▶ [TASK PROMPT] Begin at the top of the following data. Copy each line exactly until you have copied the line containing "Structural biologist: F12".

▶ [RECORDS TO USE]
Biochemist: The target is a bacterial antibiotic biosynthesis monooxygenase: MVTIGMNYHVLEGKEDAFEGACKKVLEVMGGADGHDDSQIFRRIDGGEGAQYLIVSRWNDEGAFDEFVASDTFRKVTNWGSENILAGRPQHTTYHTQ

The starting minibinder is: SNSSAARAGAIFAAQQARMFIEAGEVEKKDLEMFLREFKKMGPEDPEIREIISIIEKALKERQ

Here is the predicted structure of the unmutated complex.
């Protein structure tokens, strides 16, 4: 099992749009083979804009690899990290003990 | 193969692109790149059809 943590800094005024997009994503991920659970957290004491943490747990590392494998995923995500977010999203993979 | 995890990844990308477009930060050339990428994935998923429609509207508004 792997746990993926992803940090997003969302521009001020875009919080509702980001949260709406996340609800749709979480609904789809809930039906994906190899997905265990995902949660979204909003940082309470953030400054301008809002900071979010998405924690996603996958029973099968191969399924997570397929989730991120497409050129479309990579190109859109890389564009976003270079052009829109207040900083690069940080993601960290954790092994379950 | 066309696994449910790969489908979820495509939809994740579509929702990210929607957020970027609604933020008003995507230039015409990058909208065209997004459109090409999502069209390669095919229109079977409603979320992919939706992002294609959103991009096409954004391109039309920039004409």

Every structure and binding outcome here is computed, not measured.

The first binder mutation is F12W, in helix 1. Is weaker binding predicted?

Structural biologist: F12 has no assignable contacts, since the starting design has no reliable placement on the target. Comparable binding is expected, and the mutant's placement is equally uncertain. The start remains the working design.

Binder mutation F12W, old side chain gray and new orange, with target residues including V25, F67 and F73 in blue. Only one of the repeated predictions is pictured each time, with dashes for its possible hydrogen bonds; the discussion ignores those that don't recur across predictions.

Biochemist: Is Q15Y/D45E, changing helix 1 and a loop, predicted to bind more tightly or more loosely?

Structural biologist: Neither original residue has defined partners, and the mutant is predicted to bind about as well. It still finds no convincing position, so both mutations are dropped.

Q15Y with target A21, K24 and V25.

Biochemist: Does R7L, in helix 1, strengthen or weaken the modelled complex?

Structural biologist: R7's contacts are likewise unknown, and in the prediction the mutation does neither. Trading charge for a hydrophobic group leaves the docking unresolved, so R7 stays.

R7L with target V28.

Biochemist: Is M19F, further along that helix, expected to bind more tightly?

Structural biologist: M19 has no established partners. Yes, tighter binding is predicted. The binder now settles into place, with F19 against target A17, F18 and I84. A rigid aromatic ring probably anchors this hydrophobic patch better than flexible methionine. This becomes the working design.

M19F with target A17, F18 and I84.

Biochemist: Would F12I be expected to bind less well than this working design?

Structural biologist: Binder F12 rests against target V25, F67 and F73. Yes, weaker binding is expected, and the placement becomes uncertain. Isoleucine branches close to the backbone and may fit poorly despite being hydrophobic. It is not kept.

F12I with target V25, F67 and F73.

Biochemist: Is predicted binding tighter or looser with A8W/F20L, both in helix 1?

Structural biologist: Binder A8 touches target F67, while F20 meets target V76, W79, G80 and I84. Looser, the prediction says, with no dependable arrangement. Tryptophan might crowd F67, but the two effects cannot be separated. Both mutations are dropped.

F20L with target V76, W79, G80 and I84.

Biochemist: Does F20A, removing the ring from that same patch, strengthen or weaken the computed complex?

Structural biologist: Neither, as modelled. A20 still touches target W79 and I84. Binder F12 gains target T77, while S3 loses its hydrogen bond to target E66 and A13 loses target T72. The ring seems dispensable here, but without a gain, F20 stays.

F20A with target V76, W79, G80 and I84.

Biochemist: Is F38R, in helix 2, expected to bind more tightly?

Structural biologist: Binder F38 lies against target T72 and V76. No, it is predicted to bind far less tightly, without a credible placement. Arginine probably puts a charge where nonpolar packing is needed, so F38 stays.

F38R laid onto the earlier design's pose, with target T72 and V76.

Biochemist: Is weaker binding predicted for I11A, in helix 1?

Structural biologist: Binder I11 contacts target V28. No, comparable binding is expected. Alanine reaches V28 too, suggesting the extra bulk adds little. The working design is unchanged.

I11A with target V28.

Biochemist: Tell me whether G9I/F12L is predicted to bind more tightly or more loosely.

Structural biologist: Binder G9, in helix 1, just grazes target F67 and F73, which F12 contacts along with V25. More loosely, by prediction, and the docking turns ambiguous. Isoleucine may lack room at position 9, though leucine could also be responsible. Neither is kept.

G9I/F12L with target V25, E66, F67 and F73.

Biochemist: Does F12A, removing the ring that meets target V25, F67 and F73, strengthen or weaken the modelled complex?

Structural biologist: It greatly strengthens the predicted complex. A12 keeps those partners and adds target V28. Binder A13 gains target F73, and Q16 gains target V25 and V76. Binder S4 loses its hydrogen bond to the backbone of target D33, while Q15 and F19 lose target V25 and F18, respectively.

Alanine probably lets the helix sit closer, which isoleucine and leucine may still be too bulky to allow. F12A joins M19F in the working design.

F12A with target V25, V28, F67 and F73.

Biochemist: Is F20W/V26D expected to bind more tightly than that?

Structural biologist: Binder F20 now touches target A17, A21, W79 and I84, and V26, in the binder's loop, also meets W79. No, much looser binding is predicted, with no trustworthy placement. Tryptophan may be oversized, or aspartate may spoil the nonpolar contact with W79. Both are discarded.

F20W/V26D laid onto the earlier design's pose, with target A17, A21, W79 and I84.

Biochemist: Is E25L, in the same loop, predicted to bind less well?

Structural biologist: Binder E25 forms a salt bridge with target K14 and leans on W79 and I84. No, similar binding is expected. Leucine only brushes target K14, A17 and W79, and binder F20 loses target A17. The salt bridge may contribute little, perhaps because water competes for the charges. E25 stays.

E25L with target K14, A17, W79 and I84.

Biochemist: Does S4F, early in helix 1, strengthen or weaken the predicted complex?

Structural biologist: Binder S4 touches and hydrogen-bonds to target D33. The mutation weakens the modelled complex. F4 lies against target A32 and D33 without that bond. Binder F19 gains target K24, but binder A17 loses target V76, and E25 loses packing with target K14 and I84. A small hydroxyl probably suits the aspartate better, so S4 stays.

▶ [ANSWER TO THIS EXERCISE]
Biochemist: The target is a bacterial antibiotic biosynthesis monooxygenase: MVTIGMNYHVLEGKEDAFEGACKKVLEVMGGADGHDDSQIFRRIDGGEGAQYLIVSRWNDEGAFDEFVASDTFRKVTNWGSENILAGRPQHTTYHTQ

The starting minibinder is: SNSSAARAGAIFAAQQARMFIEAGEVEKKDLEMFLREFKKMGPEDPEIREIISIIEKALKERQ

Here is the predicted structure of the unmutated complex.
């Protein structure tokens, strides 16, 4: 099992749009083979804009690899990290003990 | 193969692109790149059809 943590800094005024997009994503991920659970957290004491943490747990590392494998995923995500977010999203993979 | 995890990844990308477009930060050339990428994935998923429609509207508004 792997746990993926992803940090997003969302521009001020875009919080509702980001949260709406996340609800749709979480609904789809809930039906994906190899997905265990995902949660979204909003940082309470953030400054301008809002900071979010998405924690996603996958029973099968191969399924997570397929989730991120497409050129479309990579190109859109890389564009976003270079052009829109207040900083690069940080993601960290954790092994379950 | 066309696994449910790969489908979820495509939809994740579509929702990210929607957020970027609604933020008003995507230039015409990058909208065209997004459109090409999502069209390669095919229109079977409603979320992919939706992002294609959103991009096409954004391109039309920039004409």

Every structure and binding outcome here is computed, not measured.

The first binder mutation is F12W, in helix 1. Is weaker binding predicted?

Structural biologist: F12 has no assignable contacts, since the starting design has no reliable placement on the target. Comparable binding is expected, and the mutant's placement is equally uncertain. The start remains the working design.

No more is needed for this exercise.